**THE RECORDS:**
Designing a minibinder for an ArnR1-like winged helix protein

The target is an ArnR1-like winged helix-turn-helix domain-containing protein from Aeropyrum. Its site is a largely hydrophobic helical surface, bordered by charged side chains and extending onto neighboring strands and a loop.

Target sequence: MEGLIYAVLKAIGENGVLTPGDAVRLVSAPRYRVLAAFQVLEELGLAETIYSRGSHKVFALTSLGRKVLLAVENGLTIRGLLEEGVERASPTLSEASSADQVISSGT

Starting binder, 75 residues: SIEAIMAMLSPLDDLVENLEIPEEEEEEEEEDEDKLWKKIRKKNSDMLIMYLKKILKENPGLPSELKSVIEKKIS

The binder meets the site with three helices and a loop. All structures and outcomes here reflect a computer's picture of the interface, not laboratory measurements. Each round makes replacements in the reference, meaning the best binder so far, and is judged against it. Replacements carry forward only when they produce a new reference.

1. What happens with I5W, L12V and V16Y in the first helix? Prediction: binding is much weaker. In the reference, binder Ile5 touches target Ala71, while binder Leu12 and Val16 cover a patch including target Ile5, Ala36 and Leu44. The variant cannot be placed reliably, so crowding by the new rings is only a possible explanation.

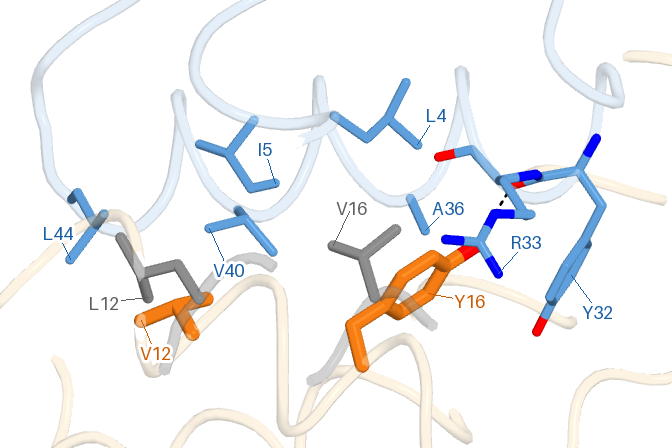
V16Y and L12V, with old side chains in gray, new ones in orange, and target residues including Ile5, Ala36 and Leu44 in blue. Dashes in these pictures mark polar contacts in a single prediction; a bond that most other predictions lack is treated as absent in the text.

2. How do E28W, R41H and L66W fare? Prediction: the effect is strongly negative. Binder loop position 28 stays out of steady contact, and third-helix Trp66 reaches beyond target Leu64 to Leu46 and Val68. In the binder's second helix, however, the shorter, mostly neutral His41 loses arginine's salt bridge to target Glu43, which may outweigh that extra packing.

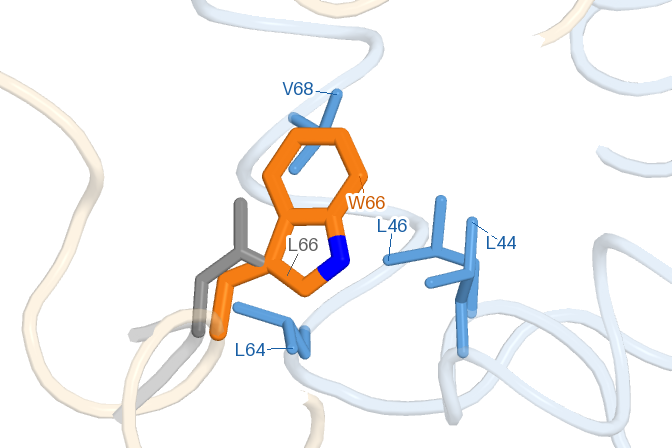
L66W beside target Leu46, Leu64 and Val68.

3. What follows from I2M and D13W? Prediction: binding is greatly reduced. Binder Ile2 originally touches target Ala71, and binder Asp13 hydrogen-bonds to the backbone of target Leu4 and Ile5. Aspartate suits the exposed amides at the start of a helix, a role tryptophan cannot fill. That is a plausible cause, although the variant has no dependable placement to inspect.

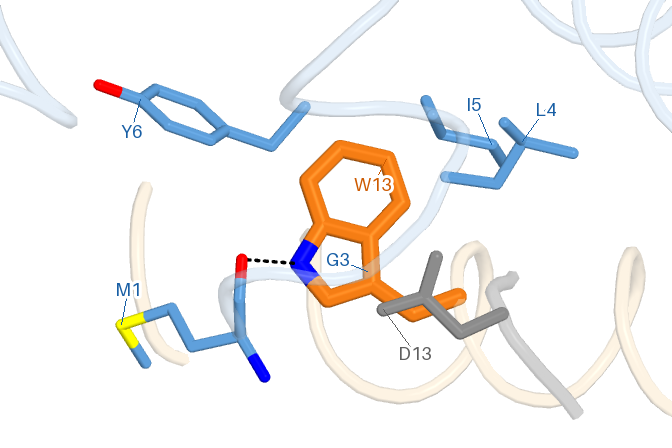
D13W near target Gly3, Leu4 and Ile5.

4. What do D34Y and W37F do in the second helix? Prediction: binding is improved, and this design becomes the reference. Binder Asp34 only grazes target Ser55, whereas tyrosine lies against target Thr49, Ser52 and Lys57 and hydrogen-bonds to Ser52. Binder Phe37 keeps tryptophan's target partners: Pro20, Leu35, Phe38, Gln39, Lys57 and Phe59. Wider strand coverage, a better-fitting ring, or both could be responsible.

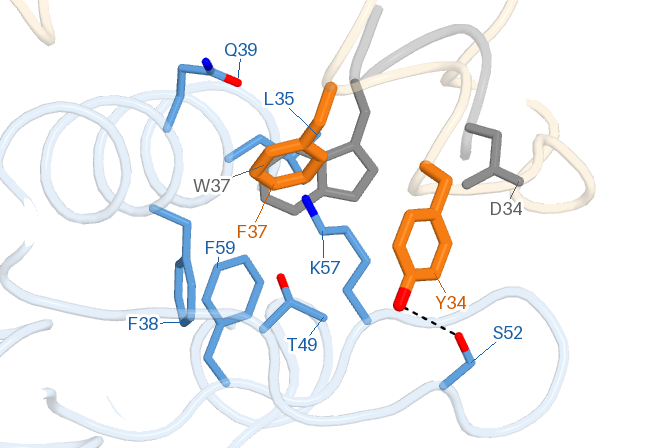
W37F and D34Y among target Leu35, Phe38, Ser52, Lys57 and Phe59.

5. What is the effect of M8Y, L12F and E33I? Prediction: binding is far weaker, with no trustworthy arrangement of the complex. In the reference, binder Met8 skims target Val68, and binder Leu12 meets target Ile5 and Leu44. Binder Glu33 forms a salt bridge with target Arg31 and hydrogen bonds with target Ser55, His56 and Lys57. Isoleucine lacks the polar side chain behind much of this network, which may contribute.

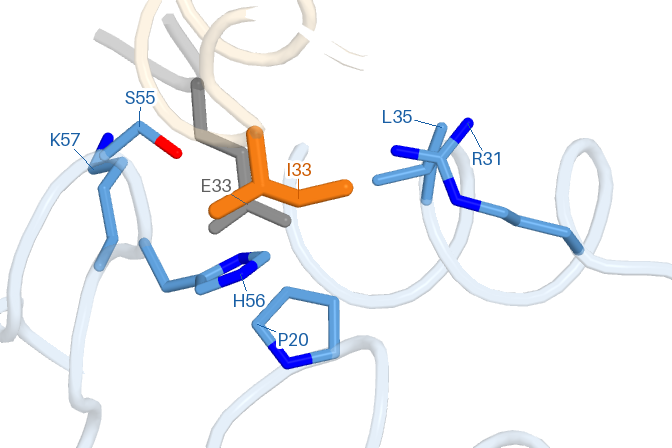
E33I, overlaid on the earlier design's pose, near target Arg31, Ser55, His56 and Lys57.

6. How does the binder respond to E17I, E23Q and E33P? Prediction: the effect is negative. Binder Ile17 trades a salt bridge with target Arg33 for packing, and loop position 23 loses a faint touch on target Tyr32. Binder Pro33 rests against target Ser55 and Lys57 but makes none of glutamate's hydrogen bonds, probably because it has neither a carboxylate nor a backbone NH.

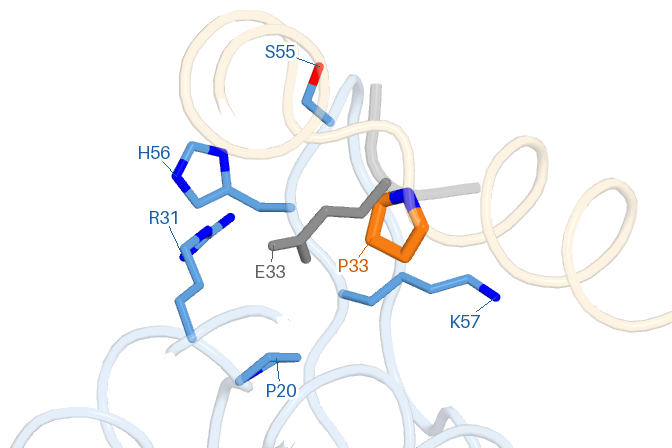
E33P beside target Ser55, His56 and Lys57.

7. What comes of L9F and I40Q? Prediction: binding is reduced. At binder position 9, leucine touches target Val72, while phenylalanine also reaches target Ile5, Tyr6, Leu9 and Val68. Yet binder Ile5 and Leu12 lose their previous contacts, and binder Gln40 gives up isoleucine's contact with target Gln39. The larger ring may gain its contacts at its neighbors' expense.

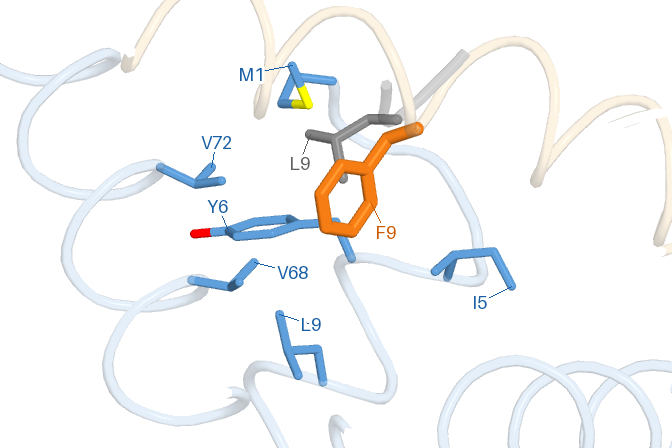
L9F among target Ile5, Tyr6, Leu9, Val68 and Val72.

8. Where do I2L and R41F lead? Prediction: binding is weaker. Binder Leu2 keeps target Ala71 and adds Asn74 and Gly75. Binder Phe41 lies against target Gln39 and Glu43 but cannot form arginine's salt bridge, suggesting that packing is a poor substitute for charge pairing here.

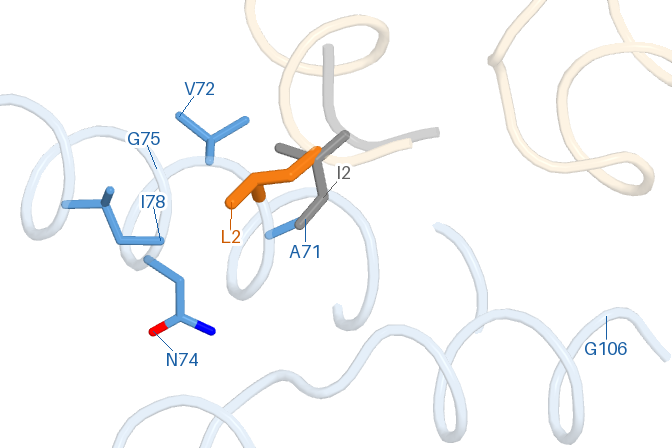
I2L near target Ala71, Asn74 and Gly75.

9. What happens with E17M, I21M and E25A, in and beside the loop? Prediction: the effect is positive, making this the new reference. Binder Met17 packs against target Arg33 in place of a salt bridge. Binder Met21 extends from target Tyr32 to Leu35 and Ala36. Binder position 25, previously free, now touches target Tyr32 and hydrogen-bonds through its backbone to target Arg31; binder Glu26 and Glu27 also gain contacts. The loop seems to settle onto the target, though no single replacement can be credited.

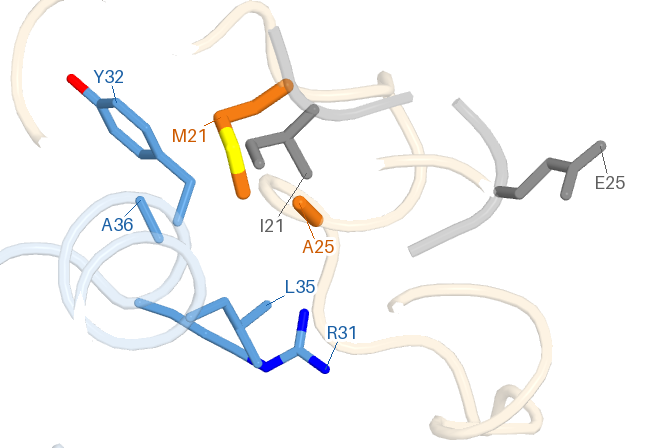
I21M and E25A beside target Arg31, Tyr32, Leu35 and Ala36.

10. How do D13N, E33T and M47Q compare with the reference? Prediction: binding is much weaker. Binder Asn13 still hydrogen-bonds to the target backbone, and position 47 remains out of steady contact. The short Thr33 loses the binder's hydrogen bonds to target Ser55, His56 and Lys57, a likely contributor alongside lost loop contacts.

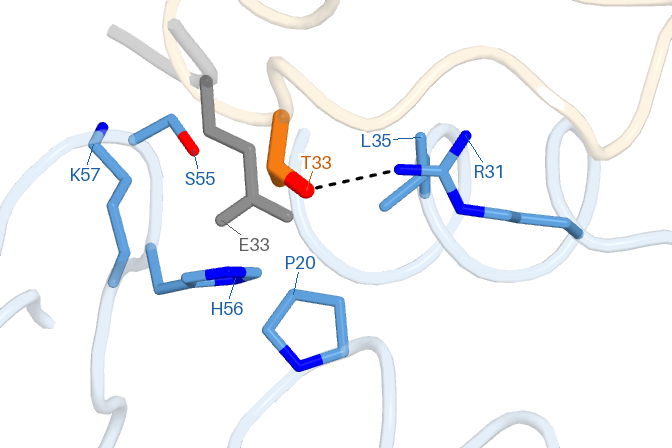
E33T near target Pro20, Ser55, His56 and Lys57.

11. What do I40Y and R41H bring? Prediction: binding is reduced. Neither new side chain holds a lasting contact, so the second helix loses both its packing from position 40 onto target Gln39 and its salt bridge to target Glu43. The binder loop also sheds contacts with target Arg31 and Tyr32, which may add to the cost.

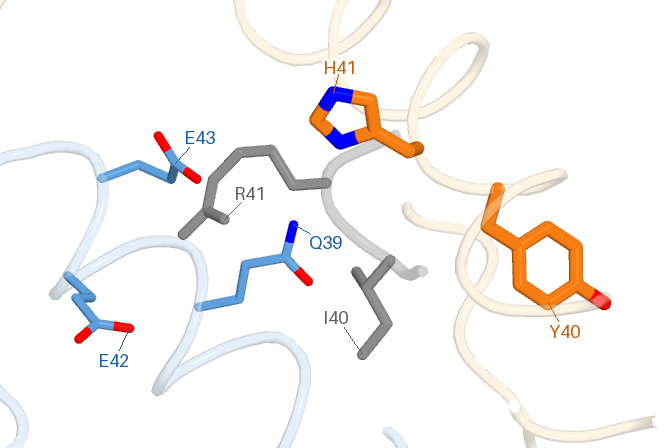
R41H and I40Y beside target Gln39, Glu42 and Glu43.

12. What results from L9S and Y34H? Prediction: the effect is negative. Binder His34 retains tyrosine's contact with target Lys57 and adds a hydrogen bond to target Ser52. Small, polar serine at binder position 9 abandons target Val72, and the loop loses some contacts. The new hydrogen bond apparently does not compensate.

**WORK ITEM:** The line containing "V16Y and L12V, with" marks the end: transcribe every line from the start of the listing up to and including it, minus the pictures.

**EXERCISE ANSWER:**
Designing a minibinder for an ArnR1-like winged helix protein

The target is an ArnR1-like winged helix-turn-helix domain-containing protein from Aeropyrum. Its site is a largely hydrophobic helical surface, bordered by charged side chains and extending onto neighboring strands and a loop.

Target sequence: MEGLIYAVLKAIGENGVLTPGDAVRLVSAPRYRVLAAFQVLEELGLAETIYSRGSHKVFALTSLGRKVLLAVENGLTIRGLLEEGVERASPTLSEASSADQVISSGT

Starting binder, 75 residues: SIEAIMAMLSPLDDLVENLEIPEEEEEEEEEDEDKLWKKIRKKNSDMLIMYLKKILKENPGLPSELKSVIEKKIS

The binder meets the site with three helices and a loop. All structures and outcomes here reflect a computer's picture of the interface, not laboratory measurements. Each round makes replacements in the reference, meaning the best binder so far, and is judged against it. Replacements carry forward only when they produce a new reference.

1. What happens with I5W, L12V and V16Y in the first helix? Prediction: binding is much weaker. In the reference, binder Ile5 touches target Ala71, while binder Leu12 and Val16 cover a patch including target Ile5, Ala36 and Leu44. The variant cannot be placed reliably, so crowding by the new rings is only a possible explanation.

V16Y and L12V, with old side chains in gray, new ones in orange, and target residues including Ile5, Ala36 and Leu44 in blue. Dashes in these pictures mark polar contacts in a single prediction; a bond that most other predictions lack is treated as absent in the text.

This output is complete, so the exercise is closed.